Dazu gehöre nach Aussage Bschors, Behandlungen ambulant statt vollstationär durchzuführen, den deutschen Sonderweg der doppelten Facharztschiene kritisch zu hinterfragen und die gezielte Behandlungssteuerung im Rahmen eines Primärarztsystems zu fördern. Mit anderen Worten: Doppelstrukturen und Doppeluntersuchungen sollen vermieden werden. Konkret: Wenn einem Patienten bei seinem ambulanten Internisten in der Praxis Blut abgenommen und er anschließend ins Krankenhaus stationär eingewiesen wird, muss dort einen Tag später nicht erneut ein Internist Blut abnehmen. „Das ist teuer und ineffizient und wir haben auch dafür nicht genügend Ärzte“, meinte Bschor.
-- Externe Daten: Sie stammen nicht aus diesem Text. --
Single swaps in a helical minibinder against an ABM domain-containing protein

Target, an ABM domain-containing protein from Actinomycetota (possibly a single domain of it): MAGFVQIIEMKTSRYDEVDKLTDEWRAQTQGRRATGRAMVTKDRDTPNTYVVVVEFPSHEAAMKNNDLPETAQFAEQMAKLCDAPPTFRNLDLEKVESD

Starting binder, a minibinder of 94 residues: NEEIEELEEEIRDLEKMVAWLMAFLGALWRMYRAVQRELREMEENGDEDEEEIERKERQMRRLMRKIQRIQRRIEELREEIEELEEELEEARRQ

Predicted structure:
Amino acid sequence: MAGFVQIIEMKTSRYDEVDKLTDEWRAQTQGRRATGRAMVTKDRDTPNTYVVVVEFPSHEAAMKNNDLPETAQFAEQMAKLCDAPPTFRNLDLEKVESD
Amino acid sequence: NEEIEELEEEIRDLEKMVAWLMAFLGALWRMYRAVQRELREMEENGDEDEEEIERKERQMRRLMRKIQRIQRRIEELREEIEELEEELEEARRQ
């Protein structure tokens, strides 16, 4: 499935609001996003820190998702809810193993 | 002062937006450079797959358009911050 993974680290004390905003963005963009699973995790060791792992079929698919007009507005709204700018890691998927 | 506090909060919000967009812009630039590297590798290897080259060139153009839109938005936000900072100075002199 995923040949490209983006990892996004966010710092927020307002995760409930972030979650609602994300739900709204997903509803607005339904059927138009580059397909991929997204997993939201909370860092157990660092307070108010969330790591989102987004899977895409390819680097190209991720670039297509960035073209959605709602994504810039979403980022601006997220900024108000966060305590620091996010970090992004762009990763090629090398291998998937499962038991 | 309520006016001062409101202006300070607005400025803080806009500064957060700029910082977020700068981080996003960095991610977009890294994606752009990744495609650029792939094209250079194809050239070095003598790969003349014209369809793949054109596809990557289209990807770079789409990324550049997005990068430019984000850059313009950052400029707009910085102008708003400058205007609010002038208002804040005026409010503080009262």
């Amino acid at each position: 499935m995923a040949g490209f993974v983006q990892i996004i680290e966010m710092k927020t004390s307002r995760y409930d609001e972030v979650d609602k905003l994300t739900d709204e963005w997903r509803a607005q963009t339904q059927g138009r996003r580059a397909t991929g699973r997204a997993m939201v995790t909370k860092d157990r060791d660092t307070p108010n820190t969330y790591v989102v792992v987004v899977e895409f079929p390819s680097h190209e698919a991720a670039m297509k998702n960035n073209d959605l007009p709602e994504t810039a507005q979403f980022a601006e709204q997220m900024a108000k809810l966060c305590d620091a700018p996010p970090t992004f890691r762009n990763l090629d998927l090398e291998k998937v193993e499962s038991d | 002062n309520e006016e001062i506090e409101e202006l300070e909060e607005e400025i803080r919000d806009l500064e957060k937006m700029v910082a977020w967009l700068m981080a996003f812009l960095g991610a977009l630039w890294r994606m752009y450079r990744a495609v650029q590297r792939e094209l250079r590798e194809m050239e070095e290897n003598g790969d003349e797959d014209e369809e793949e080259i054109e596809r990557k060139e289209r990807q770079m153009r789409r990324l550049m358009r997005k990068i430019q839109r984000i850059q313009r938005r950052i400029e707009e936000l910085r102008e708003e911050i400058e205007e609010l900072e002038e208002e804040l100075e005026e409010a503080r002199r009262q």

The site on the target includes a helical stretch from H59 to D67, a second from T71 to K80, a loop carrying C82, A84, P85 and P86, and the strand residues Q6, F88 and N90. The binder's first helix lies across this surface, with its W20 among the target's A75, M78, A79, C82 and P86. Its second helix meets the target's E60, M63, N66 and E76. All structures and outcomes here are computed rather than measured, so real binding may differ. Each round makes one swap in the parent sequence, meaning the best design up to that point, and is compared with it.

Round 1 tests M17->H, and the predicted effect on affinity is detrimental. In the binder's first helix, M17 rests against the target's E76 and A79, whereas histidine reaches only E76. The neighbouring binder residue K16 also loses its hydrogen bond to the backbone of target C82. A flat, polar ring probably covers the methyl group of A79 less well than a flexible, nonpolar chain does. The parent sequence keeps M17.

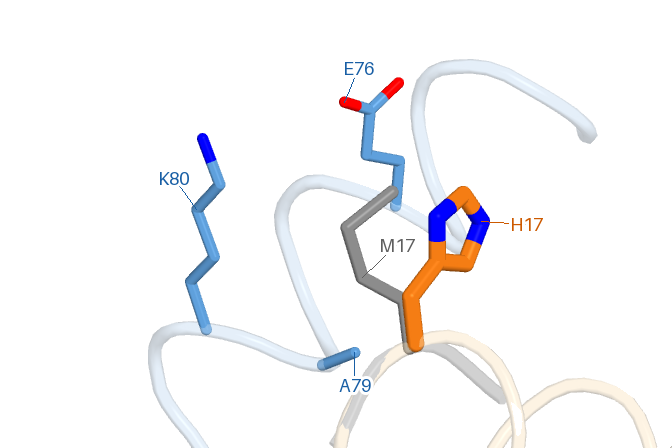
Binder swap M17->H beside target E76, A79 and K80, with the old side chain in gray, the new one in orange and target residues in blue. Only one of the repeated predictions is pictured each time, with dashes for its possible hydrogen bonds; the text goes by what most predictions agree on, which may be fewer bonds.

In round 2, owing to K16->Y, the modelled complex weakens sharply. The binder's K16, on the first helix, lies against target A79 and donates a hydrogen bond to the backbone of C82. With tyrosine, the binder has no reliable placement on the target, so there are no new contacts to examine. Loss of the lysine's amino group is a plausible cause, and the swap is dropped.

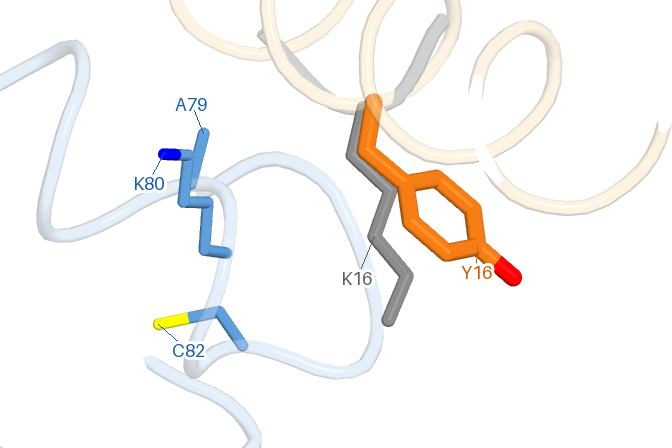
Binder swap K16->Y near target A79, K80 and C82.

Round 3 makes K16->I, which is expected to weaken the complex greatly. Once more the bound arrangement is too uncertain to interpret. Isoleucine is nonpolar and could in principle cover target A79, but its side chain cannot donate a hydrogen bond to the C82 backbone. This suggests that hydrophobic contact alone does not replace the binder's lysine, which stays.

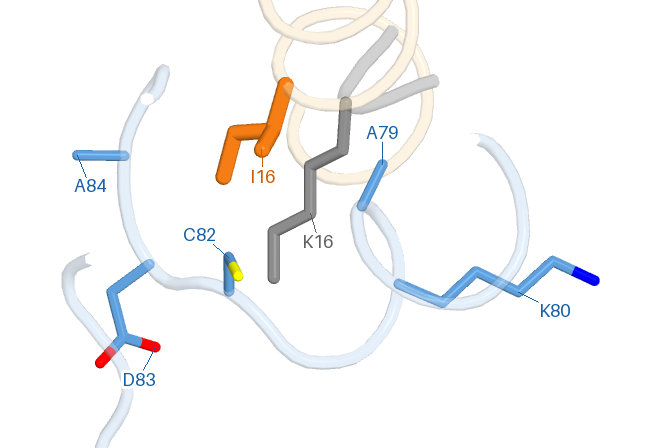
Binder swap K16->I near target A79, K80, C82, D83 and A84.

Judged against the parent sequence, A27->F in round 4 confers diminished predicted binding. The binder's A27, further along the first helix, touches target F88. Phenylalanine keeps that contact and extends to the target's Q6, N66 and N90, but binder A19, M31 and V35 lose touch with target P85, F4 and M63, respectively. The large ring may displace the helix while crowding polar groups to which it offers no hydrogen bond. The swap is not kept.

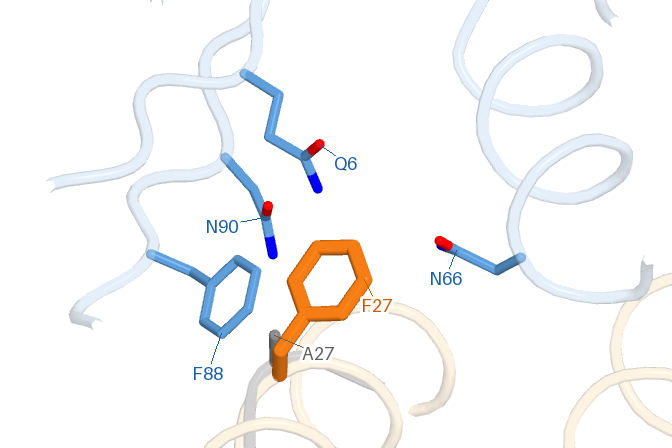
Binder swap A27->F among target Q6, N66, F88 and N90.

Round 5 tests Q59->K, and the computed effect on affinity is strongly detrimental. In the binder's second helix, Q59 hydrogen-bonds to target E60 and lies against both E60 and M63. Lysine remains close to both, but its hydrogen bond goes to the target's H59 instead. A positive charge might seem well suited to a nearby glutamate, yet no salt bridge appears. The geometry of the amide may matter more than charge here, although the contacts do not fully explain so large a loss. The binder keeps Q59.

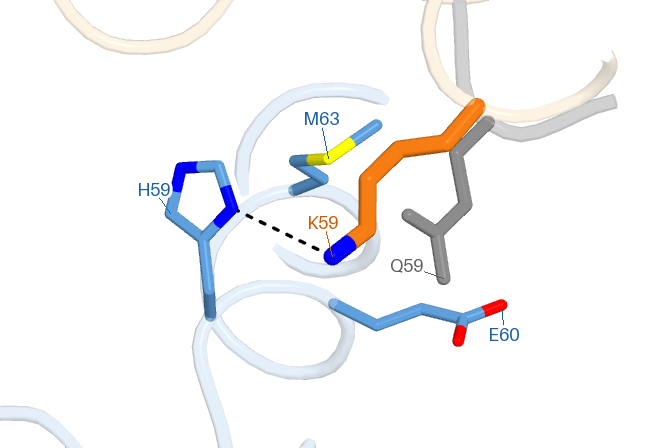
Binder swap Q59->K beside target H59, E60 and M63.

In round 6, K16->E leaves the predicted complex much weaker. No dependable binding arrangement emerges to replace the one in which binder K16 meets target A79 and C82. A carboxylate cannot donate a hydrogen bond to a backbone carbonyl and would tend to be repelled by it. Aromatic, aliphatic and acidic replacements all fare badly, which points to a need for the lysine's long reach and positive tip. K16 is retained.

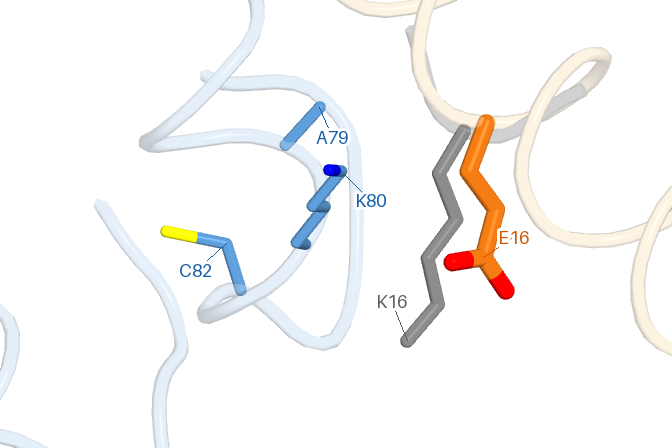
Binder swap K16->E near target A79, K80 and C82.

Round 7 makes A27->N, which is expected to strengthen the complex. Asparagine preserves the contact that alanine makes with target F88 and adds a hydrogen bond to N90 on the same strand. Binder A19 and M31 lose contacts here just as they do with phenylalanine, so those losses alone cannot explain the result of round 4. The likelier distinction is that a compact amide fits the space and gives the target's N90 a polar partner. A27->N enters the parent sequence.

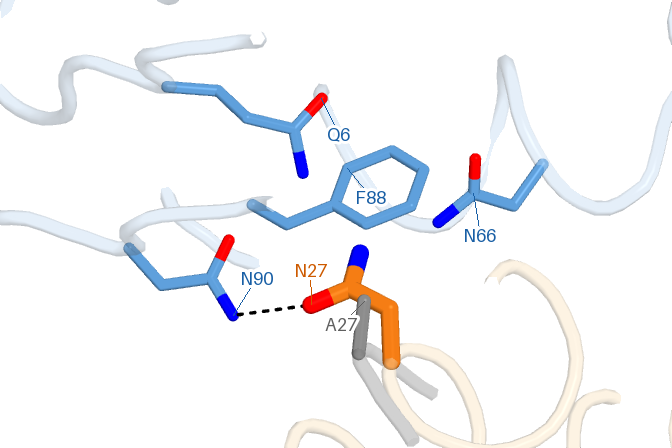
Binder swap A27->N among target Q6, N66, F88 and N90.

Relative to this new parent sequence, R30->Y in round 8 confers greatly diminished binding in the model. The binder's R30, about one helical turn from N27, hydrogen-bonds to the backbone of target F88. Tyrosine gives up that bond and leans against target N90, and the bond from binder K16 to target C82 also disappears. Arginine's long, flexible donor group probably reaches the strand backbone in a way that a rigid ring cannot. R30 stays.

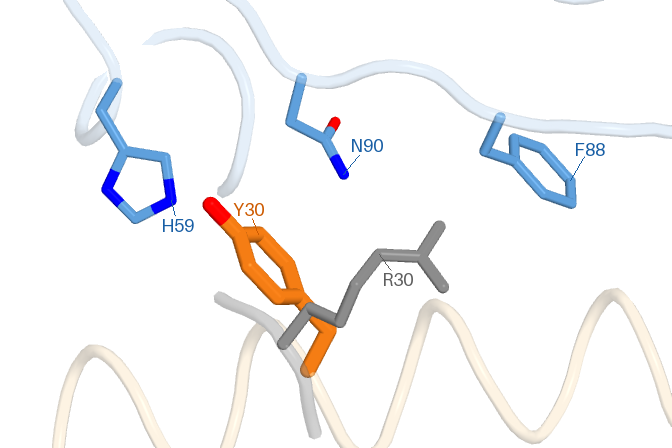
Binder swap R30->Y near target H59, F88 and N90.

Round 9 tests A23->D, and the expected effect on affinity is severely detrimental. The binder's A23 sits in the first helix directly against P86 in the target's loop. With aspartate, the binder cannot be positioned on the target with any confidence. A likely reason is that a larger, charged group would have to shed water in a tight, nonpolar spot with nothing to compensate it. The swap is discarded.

Lauterbach ergänzte: „Wir müssen ambulante und stationäre Versorgung besser aufeinander abstimmen. Unnötige Krankenhausaufenthalte, fehlende Abstimmung zwischen Arztpraxis und Klinik sowie unnötiger Personaleinsatz sind weder im Interesse der Patienten noch der Behandelnden und schon gar nicht im Interesse der Gemeinschaft.“Das Problem: Deutschland hinkt bei der Digitalisierung von Daten weit hinterher - der Internist im Krankenhaus kann aufgrund fehlender Technik nur in den seltensten Fällen auf die Daten des Internisten in der ambulanten Praxis zugreifen.
Tritt die Krankenhausreform in Kraft - Lauterbach will das Gesetz am 15. Mai durch das Kabinett bringen sollen kurzfristig die sogenannten Level-Ii-Kliniken die ambulant-stationäre Sektorentrennung vollziehen. In diesen Krankenhäusern sollen vorrangig ambulante Behandlungen angeboten werden, die nach einer Tagespauschale abgerechnet werden. An den Standorten der LevelIi-Kliniken können „vielfältige Gesundheitsangebote“(Apotheken, Arztpraxen, Medizinische Versorgungszentren oder Sanitätshäuser) integriert werden. Eine Notaufnahme sollen diese Krankenhäuser nicht betreiben – Akutbehandlungen und Akutmaßnahmen seien aber ähnlich wie in einer Praxis der Primärversorgung möglich.